What you have to do: Copy out, from the entries below, each line that holds the string "binder".

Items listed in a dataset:

▬▬▬▬▬▬▬▬▬▬

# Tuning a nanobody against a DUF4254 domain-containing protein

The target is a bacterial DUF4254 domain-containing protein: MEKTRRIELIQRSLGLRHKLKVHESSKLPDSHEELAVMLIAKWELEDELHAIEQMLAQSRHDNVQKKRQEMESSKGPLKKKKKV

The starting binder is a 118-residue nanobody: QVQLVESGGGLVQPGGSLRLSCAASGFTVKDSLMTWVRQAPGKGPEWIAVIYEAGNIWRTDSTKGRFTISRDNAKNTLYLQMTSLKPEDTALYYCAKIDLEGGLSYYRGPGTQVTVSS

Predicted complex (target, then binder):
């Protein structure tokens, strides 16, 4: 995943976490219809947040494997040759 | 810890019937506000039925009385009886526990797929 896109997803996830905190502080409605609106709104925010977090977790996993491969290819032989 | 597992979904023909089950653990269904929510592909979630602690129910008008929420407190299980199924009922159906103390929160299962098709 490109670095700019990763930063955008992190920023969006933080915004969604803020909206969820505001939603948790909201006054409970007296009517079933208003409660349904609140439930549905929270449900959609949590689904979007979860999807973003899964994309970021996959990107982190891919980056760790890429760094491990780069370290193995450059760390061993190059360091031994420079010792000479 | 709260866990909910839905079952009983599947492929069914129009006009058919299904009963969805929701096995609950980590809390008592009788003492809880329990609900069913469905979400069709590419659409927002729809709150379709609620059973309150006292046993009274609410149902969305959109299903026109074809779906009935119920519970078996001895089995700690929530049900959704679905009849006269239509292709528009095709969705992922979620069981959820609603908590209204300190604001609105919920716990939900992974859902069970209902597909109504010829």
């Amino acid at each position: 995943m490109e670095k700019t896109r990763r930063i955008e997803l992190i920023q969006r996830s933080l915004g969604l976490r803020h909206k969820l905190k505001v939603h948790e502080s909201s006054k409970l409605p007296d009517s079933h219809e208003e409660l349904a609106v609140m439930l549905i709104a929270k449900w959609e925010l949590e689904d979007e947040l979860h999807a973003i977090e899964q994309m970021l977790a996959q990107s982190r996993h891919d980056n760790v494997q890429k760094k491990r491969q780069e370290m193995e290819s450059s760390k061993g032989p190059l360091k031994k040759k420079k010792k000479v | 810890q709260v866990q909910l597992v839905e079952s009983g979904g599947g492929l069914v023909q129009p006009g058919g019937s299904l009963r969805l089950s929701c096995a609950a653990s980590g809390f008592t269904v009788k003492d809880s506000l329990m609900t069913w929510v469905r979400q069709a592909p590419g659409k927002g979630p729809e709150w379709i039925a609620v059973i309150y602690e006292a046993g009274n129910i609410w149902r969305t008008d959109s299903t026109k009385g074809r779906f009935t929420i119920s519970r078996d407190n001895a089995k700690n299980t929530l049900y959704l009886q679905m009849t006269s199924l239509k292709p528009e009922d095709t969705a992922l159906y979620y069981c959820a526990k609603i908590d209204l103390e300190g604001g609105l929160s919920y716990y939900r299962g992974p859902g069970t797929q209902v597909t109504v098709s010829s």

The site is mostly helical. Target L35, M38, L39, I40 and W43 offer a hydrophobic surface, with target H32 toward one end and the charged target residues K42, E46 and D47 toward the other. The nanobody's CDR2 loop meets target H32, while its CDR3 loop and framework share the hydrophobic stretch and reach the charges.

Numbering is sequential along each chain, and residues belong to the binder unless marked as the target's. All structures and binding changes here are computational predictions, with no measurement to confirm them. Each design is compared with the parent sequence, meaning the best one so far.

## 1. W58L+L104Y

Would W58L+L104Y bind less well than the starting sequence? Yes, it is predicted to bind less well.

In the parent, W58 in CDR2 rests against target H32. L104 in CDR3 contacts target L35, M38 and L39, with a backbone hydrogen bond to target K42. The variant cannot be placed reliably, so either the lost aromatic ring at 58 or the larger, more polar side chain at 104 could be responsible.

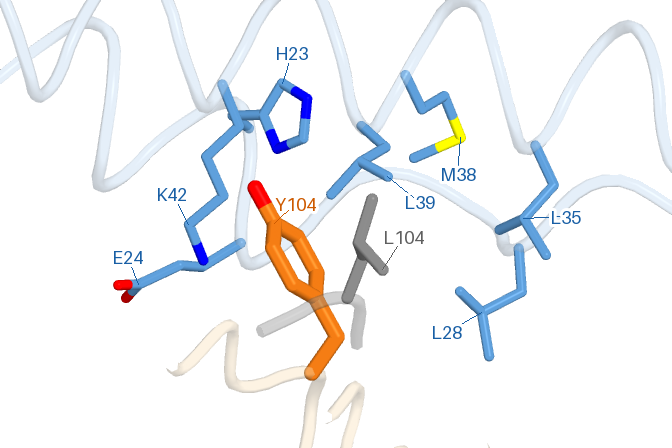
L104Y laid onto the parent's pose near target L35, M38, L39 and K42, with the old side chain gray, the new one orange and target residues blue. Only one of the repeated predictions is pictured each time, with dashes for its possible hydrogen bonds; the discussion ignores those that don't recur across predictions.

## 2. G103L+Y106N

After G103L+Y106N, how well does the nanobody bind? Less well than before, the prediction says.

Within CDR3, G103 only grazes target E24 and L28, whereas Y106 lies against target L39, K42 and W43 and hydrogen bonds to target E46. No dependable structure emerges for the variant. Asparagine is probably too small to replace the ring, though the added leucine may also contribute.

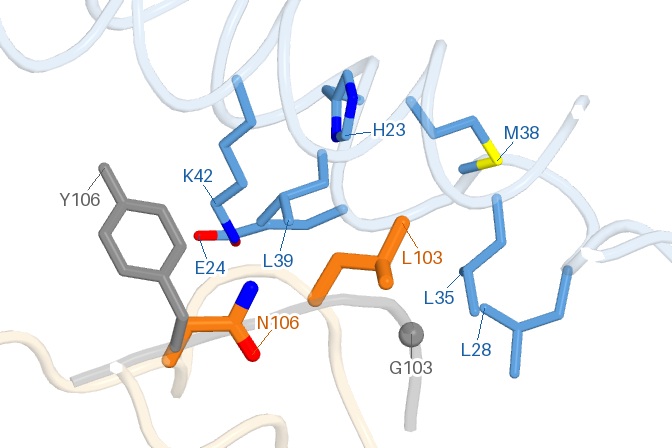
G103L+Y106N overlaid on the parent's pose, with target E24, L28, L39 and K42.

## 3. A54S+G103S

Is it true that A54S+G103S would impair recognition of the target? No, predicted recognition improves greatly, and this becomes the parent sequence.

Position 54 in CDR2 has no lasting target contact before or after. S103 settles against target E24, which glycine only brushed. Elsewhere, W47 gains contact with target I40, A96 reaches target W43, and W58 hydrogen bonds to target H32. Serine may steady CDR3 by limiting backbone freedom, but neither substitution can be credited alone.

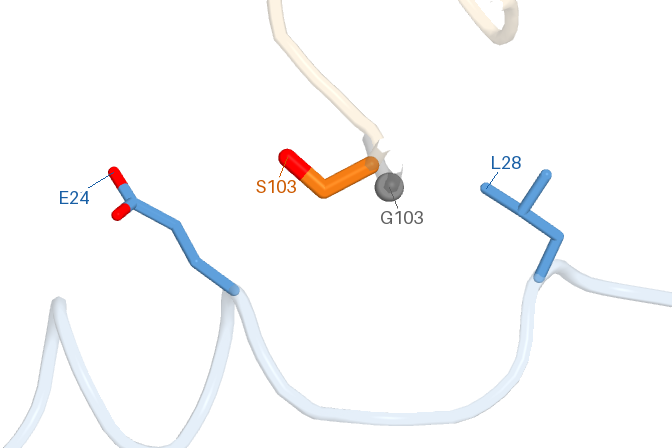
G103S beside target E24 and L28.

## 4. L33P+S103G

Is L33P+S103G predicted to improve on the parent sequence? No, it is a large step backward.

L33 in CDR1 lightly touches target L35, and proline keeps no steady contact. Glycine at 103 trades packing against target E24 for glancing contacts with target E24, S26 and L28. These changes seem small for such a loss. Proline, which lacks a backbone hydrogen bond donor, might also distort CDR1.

▬▬▬▬▬▬▬▬▬▬

Finished task:
The starting binder is a 118-residue nanobody: QVQLVESGGGLVQPGGSLRLSCAASGFTVKDSLMTWVRQAPGKGPEWIAVIYEAGNIWRTDSTKGRFTISRDNAKNTLYLQMTSLKPEDTALYYCAKIDLEGGLSYYRGPGTQVTVSS
Predicted complex (target, then binder):
Numbering is sequential along each chain, and residues belong to the binder unless marked as the target's. All structures and binding changes here are computational predictions, with no measurement to confirm them. Each design is compared with the parent sequence, meaning the best one so far.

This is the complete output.